SOURCE MATERIAL >>
- Opening Delimiter -
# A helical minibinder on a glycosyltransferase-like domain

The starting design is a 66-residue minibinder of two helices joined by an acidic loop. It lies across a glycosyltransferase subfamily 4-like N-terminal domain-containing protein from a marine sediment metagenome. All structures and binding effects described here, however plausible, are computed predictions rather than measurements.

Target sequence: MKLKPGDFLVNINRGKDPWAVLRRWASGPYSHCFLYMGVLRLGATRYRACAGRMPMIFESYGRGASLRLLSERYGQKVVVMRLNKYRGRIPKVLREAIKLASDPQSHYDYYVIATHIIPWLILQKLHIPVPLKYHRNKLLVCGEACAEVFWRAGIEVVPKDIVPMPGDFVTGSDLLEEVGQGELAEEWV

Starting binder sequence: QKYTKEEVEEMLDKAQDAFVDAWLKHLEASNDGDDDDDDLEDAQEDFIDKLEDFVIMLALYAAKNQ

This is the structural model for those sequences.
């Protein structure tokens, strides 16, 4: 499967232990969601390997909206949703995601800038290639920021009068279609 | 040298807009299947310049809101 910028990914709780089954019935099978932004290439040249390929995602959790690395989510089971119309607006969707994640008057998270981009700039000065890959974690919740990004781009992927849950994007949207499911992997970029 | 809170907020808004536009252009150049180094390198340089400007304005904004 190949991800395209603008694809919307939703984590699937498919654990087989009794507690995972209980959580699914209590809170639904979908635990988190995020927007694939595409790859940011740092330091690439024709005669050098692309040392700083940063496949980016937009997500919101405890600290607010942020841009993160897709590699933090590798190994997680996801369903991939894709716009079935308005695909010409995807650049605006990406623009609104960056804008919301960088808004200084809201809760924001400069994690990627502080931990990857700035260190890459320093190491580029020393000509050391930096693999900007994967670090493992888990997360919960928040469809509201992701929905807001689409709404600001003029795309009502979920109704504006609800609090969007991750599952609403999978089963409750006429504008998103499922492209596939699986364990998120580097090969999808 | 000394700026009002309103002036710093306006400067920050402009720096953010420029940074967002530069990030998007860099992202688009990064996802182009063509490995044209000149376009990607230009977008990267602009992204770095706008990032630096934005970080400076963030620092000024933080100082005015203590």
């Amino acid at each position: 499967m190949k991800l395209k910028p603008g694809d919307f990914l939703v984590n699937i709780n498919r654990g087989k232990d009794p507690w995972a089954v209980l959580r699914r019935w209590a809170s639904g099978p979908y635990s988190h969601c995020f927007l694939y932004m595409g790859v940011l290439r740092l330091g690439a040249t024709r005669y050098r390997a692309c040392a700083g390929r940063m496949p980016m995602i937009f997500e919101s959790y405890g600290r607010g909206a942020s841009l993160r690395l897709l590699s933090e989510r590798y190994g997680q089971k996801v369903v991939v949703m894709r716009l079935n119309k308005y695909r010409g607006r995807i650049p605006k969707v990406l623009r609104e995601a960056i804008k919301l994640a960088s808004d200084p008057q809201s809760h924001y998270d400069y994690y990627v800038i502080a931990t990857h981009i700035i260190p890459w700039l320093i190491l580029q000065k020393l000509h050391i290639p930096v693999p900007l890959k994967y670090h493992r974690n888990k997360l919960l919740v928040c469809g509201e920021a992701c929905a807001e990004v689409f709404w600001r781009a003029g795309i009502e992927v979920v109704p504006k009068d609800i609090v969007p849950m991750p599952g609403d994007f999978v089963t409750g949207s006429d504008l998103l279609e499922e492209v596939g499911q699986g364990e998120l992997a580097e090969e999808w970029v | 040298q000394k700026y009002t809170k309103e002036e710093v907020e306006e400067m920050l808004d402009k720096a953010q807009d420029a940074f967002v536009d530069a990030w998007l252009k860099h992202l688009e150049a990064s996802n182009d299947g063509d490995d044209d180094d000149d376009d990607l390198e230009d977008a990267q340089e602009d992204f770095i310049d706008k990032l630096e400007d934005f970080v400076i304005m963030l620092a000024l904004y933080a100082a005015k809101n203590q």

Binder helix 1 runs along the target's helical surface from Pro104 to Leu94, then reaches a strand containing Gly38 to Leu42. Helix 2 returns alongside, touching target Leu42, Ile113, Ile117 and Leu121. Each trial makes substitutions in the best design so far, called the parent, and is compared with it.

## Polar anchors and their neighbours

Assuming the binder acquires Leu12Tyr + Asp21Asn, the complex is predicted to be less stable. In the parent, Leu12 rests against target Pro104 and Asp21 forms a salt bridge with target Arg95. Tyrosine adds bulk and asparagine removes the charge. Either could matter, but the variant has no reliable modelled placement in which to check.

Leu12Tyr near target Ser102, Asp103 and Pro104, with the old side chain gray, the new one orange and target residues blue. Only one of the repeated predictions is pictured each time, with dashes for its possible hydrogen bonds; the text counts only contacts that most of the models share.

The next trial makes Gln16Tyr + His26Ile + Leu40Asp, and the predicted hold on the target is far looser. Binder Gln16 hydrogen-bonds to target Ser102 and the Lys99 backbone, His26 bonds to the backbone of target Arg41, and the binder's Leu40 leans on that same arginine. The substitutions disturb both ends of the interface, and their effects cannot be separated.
- Closing Delimiter -
- Opening Delimiter -
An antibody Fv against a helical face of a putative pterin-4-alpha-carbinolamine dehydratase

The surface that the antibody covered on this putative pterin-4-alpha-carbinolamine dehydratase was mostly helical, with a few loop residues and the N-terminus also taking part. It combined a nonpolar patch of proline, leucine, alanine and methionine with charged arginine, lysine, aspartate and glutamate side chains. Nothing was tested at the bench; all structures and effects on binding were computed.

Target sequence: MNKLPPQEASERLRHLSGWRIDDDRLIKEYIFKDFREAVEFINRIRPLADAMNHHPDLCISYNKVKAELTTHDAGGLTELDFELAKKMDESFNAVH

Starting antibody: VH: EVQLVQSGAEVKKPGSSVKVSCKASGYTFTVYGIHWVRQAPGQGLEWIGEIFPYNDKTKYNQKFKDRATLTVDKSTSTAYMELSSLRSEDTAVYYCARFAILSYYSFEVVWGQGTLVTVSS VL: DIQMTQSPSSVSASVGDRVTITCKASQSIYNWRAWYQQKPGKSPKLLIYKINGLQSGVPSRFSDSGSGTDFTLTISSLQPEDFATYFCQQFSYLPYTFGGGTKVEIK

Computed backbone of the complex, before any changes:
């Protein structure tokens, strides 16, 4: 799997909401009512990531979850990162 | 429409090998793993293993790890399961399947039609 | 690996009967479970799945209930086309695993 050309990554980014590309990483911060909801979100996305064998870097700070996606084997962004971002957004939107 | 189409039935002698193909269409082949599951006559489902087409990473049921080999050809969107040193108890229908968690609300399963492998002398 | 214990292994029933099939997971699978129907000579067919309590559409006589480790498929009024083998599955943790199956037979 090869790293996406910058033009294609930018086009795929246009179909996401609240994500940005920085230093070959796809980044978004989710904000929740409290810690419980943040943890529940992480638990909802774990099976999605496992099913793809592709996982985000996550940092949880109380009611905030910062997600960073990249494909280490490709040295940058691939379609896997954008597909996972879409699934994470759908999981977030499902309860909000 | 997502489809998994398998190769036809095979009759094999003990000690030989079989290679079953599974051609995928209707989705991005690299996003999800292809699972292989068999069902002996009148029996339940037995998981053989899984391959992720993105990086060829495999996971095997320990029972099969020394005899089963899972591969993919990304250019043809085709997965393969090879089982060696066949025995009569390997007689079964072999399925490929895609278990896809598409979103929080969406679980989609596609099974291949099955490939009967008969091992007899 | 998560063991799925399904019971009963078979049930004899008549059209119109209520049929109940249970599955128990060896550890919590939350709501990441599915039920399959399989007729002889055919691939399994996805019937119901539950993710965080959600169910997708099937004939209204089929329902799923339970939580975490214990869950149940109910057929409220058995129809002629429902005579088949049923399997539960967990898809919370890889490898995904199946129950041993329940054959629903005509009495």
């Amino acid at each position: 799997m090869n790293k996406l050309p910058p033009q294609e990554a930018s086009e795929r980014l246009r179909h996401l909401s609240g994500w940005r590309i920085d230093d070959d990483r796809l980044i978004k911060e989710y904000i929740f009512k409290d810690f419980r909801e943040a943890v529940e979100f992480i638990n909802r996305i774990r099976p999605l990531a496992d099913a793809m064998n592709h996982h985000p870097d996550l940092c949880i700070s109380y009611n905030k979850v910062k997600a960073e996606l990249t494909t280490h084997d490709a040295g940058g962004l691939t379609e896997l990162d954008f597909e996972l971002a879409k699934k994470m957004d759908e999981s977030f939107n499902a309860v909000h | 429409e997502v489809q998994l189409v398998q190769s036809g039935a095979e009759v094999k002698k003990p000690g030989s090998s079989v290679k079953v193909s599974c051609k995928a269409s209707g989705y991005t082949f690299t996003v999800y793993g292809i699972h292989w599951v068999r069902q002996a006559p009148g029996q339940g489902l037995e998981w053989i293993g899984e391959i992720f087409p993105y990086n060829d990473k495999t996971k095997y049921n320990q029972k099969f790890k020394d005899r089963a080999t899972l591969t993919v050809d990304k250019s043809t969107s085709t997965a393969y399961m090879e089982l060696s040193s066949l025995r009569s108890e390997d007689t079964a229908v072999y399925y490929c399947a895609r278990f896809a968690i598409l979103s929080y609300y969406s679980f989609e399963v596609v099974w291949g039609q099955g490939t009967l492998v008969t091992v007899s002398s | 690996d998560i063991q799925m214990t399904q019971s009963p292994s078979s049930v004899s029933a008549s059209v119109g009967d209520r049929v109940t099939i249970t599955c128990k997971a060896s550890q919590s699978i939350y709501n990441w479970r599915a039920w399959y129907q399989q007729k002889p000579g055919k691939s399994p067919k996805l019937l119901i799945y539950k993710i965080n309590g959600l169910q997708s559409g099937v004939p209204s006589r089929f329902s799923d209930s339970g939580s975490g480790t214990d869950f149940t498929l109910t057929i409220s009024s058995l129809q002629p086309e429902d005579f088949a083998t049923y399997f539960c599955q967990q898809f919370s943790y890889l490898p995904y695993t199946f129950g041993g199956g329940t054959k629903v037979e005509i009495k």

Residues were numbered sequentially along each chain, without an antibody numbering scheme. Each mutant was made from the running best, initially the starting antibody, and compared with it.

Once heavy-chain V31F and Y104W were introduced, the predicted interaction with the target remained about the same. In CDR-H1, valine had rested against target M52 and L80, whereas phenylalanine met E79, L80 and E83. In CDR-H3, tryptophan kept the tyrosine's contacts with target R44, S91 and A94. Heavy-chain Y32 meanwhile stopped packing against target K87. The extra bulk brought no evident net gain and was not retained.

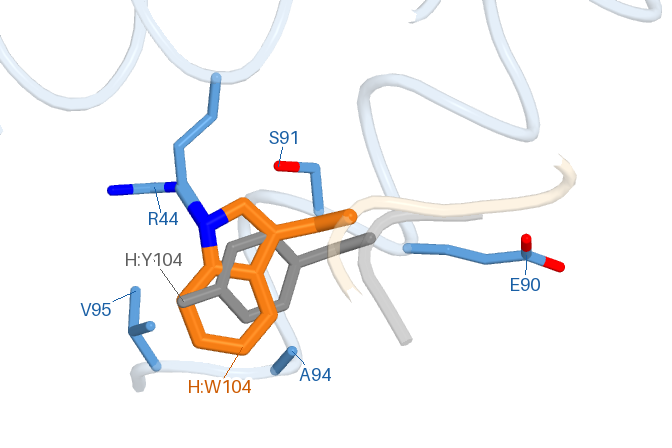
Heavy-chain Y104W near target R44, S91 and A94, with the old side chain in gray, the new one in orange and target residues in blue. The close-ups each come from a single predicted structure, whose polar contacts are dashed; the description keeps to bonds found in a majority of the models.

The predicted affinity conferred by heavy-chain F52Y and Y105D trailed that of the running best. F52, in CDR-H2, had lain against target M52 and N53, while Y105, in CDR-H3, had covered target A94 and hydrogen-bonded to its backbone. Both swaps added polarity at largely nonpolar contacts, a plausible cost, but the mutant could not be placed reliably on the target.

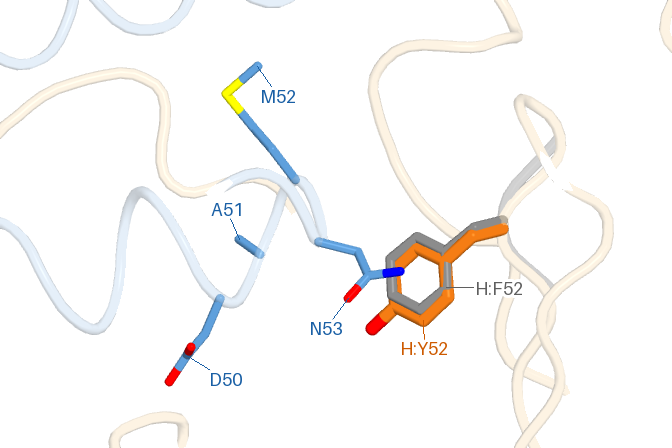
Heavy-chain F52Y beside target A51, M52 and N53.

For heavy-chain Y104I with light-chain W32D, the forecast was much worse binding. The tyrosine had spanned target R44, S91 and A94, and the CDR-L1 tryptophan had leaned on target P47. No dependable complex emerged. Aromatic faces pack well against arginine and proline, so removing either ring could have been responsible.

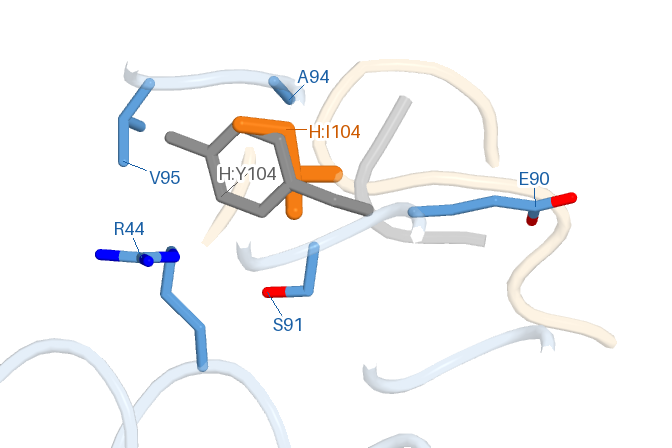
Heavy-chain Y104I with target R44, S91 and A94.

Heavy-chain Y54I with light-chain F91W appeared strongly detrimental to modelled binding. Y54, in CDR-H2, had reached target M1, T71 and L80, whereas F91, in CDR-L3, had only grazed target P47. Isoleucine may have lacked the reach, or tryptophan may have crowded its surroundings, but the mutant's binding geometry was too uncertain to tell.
- Closing Delimiter -
WHAT THE TASK ASKS >> From the material above, please return each line containing "parent".

WRITTEN RESPONSE >>
Binder helix 1 runs along the target's helical surface from Pro104 to Leu94, then reaches a strand containing Gly38 to Leu42. Helix 2 returns alongside, touching target Leu42, Ile113, Ile117 and Leu121. Each trial makes substitutions in the best design so far, called the parent, and is compared with it.
Assuming the binder acquires Leu12Tyr + Asp21Asn, the complex is predicted to be less stable. In the parent, Leu12 rests against target Pro104 and Asp21 forms a salt bridge with target Arg95. Tyrosine adds bulk and asparagine removes the charge. Either could matter, but the variant has no reliable modelled placement in which to check.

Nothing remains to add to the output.